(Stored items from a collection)
######

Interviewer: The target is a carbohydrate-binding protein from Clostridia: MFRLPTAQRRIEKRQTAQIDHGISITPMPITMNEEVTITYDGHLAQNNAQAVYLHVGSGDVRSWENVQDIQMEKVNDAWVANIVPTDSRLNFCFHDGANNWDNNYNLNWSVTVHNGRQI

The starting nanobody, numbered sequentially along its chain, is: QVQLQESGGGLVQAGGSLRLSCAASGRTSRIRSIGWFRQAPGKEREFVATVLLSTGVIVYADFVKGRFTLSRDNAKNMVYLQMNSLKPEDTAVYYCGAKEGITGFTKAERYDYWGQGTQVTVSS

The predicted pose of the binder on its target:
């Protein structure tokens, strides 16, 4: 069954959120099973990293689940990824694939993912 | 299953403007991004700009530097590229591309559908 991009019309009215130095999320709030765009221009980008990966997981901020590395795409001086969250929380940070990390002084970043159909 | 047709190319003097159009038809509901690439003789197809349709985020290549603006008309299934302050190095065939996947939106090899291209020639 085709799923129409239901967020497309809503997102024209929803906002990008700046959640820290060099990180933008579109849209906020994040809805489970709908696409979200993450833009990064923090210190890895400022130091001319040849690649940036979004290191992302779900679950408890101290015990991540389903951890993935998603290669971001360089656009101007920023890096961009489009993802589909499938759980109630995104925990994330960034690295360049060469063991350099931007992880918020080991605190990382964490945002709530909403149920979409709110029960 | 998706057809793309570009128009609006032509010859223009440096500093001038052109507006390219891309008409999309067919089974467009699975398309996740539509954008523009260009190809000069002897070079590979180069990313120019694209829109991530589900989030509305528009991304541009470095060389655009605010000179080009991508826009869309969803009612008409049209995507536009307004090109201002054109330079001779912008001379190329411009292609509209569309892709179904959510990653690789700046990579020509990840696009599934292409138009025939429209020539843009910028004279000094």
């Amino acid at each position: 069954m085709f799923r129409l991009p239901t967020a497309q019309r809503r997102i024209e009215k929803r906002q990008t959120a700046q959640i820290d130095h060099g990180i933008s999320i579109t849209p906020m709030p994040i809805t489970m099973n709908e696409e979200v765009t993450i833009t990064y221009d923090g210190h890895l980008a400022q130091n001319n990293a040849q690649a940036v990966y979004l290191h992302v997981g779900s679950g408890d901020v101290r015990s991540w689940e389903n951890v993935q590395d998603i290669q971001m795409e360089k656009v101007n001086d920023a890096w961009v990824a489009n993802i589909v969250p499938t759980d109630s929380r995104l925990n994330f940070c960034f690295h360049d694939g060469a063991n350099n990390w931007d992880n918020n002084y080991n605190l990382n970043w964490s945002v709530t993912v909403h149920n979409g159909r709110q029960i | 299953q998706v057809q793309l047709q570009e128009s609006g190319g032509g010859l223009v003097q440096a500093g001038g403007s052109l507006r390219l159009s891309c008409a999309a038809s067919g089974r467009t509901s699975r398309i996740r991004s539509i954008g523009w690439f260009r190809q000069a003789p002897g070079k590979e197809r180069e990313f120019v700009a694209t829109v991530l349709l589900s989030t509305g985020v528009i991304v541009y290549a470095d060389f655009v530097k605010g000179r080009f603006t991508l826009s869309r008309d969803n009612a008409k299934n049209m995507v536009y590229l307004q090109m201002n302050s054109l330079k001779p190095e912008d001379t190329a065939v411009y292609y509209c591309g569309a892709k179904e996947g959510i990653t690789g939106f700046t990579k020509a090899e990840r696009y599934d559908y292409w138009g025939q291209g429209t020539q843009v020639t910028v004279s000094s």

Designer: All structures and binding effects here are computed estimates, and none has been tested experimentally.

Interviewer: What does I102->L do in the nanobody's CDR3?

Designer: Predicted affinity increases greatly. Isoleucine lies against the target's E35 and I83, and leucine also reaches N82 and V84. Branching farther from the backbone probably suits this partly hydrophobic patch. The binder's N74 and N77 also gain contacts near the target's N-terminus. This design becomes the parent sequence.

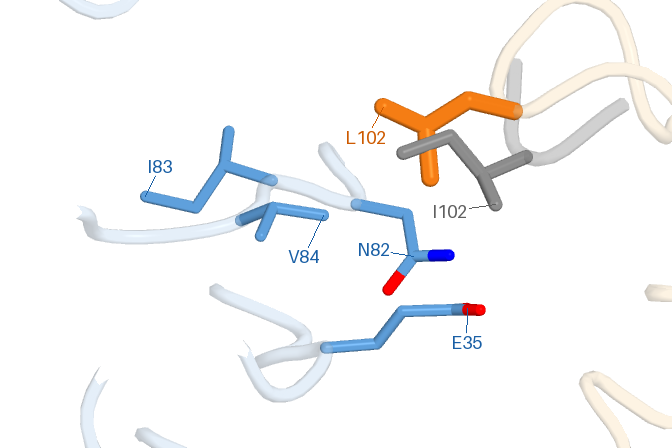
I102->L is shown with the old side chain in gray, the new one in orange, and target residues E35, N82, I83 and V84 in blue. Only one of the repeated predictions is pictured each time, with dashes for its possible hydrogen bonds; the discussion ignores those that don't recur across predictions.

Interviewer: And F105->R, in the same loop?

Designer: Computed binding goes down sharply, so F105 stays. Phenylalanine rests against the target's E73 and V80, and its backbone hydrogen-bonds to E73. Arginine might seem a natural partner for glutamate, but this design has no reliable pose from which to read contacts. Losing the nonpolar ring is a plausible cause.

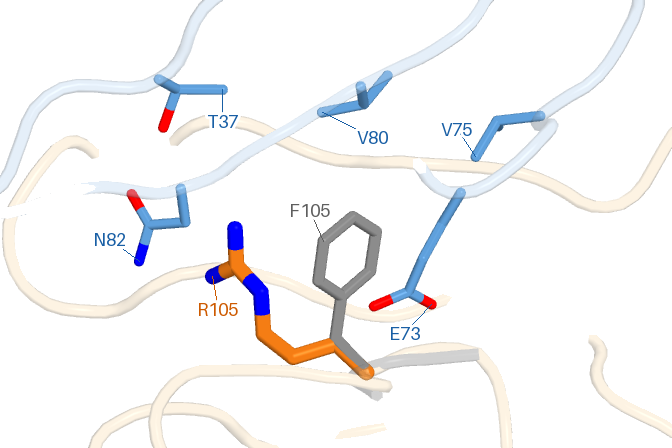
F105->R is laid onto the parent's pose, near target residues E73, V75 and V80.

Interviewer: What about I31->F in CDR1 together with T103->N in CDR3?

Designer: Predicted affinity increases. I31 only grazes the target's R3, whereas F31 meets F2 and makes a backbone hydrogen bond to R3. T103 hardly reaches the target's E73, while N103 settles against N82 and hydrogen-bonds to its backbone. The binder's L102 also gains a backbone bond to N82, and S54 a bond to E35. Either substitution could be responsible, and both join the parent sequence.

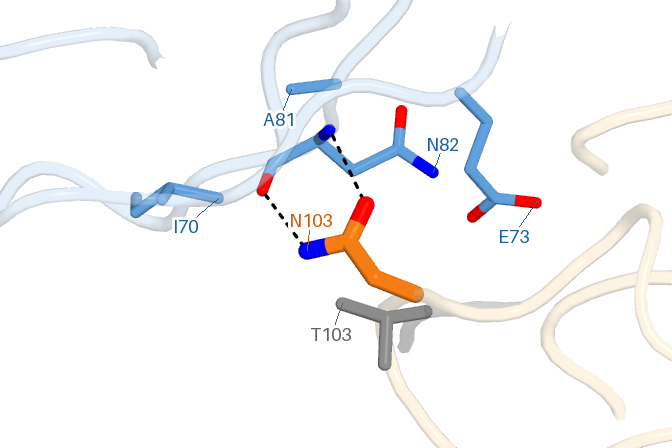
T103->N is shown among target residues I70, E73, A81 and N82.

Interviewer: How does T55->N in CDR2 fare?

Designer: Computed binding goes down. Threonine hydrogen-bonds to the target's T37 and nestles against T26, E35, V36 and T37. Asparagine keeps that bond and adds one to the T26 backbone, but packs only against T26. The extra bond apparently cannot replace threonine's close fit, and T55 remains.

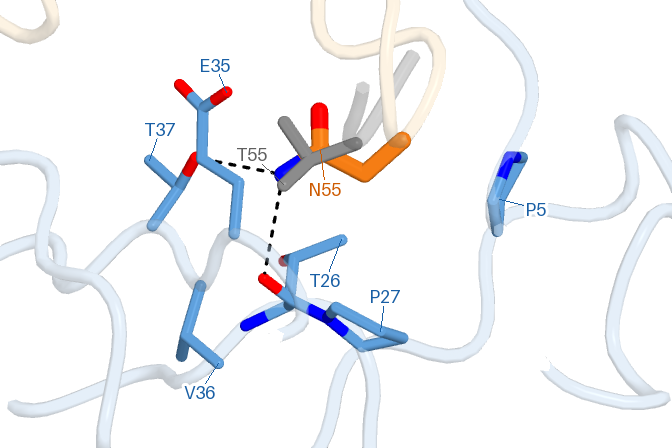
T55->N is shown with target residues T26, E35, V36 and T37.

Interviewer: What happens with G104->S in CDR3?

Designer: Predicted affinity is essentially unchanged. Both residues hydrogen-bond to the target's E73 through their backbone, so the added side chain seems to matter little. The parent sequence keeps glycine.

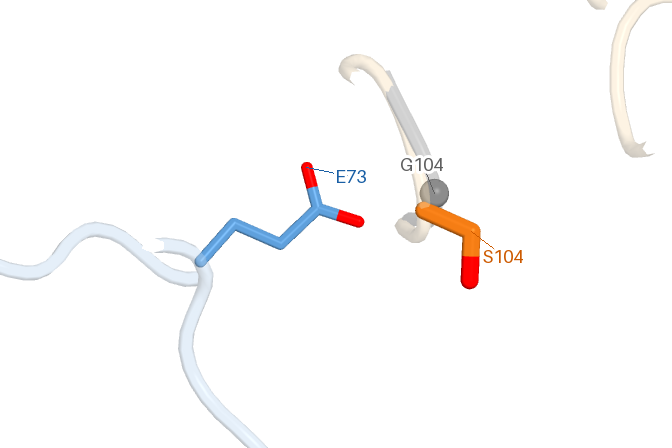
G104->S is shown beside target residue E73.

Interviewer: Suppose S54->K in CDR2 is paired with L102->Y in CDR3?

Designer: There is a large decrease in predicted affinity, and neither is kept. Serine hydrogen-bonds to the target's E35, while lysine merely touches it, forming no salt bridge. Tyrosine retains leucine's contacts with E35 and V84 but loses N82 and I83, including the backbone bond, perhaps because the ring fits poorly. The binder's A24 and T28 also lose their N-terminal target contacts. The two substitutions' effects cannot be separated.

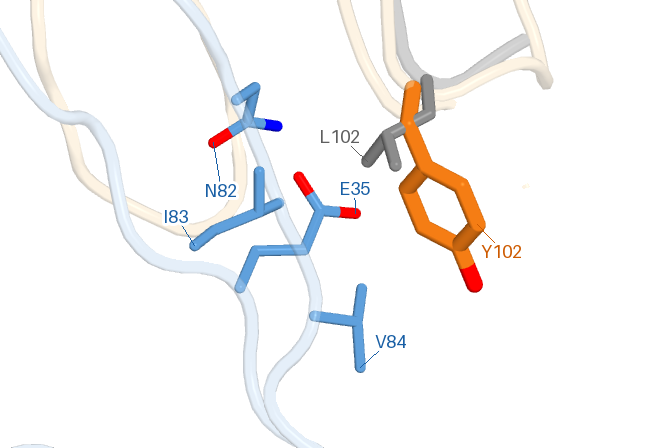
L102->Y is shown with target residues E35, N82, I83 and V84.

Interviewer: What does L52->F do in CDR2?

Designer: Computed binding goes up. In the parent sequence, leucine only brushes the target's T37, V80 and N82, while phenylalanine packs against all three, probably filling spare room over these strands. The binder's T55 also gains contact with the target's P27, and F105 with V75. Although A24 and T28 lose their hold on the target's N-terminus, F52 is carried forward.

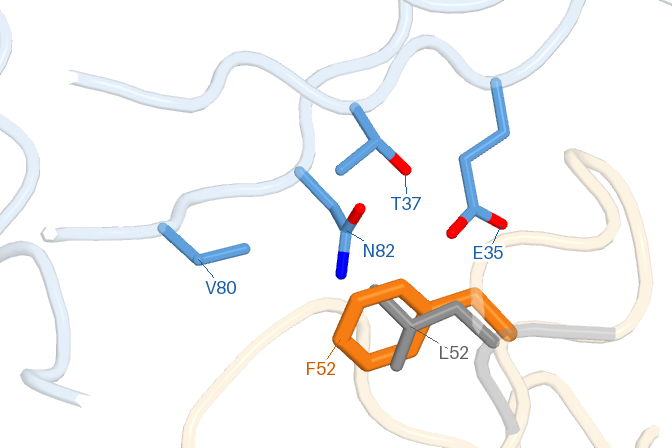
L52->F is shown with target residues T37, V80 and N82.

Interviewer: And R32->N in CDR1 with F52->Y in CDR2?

######

WORK ITEM:
The lines you need are those containing "shown"; find them in the records and copy them.

SOLUTION:
I102->L is shown with the old side chain in gray, the new one in orange, and target residues E35, N82, I83 and V84 in blue. Only one of the repeated predictions is pictured each time, with dashes for its possible hydrogen bonds; the discussion ignores those that don't recur across predictions.
T103->N is shown among target residues I70, E73, A81 and N82.
T55->N is shown with target residues T26, E35, V36 and T37.
G104->S is shown beside target residue E73.
L102->Y is shown with target residues E35, N82, I83 and V84.
L52->F is shown with target residues T37, V80 and N82.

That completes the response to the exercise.